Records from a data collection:

* * * * * * * * *

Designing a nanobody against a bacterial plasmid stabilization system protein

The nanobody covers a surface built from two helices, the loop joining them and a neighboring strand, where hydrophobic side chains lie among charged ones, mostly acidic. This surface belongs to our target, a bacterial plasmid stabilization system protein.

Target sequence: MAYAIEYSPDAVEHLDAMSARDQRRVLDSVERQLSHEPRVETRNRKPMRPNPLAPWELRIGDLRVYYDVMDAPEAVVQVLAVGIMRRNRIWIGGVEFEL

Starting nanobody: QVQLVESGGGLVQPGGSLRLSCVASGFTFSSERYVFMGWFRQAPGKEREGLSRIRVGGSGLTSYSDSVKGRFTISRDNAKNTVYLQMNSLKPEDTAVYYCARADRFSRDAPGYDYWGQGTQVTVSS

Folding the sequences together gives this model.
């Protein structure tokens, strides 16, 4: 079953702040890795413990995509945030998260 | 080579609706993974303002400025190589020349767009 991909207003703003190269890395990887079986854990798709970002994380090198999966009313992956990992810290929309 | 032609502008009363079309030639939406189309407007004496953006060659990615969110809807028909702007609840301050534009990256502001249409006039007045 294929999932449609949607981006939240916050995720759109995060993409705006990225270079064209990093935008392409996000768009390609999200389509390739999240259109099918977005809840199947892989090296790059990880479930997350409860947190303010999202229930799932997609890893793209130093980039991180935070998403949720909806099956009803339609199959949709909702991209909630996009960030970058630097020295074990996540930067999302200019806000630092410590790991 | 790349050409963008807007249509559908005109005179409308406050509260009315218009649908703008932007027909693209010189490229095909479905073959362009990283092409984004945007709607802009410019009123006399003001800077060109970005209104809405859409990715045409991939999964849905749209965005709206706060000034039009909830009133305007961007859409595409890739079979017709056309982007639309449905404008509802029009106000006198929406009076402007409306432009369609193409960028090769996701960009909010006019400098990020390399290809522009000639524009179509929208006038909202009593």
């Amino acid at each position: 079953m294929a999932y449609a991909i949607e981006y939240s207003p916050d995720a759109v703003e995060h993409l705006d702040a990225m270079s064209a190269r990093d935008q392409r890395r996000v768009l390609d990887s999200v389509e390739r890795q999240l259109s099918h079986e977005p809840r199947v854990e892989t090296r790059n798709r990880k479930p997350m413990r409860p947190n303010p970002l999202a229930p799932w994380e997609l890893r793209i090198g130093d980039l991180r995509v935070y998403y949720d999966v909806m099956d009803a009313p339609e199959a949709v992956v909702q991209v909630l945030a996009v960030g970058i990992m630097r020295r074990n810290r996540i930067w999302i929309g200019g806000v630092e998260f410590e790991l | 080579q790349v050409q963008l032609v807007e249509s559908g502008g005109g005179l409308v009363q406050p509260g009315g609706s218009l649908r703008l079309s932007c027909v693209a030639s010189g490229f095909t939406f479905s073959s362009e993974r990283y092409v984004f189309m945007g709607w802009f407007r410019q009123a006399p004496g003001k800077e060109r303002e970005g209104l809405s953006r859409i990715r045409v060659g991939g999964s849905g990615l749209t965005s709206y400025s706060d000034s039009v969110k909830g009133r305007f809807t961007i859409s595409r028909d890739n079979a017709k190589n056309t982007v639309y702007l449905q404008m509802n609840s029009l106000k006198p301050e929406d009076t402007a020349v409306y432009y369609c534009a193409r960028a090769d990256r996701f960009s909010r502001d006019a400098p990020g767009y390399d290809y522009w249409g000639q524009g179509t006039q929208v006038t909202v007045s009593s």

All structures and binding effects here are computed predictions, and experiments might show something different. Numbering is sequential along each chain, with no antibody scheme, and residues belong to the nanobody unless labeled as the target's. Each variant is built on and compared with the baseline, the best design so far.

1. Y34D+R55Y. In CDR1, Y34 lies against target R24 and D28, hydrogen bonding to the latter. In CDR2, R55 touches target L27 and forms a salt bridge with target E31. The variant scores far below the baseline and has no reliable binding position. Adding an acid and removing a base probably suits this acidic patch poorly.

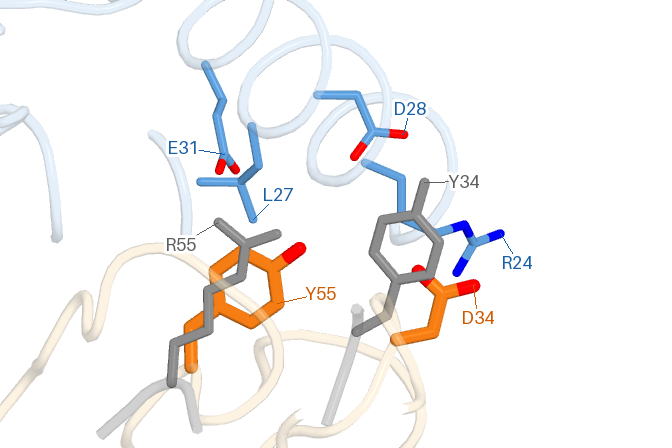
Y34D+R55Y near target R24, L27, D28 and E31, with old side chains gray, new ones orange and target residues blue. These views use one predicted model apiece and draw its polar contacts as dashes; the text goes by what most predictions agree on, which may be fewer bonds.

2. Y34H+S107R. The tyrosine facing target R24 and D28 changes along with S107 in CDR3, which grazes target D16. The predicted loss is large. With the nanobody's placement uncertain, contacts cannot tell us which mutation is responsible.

* * * * * * * * *

Assignment -
Restate, word for word and with nothing added, the lines from the beginning of the records above through the line that contains "Folding the sequences".

Answer for the task -
Designing a nanobody against a bacterial plasmid stabilization system protein

The nanobody covers a surface built from two helices, the loop joining them and a neighboring strand, where hydrophobic side chains lie among charged ones, mostly acidic. This surface belongs to our target, a bacterial plasmid stabilization system protein.

Target sequence: MAYAIEYSPDAVEHLDAMSARDQRRVLDSVERQLSHEPRVETRNRKPMRPNPLAPWELRIGDLRVYYDVMDAPEAVVQVLAVGIMRRNRIWIGGVEFEL

Starting nanobody: QVQLVESGGGLVQPGGSLRLSCVASGFTFSSERYVFMGWFRQAPGKEREGLSRIRVGGSGLTSYSDSVKGRFTISRDNAKNTVYLQMNSLKPEDTAVYYCARADRFSRDAPGYDYWGQGTQVTVSS

Folding the sequences together gives this model.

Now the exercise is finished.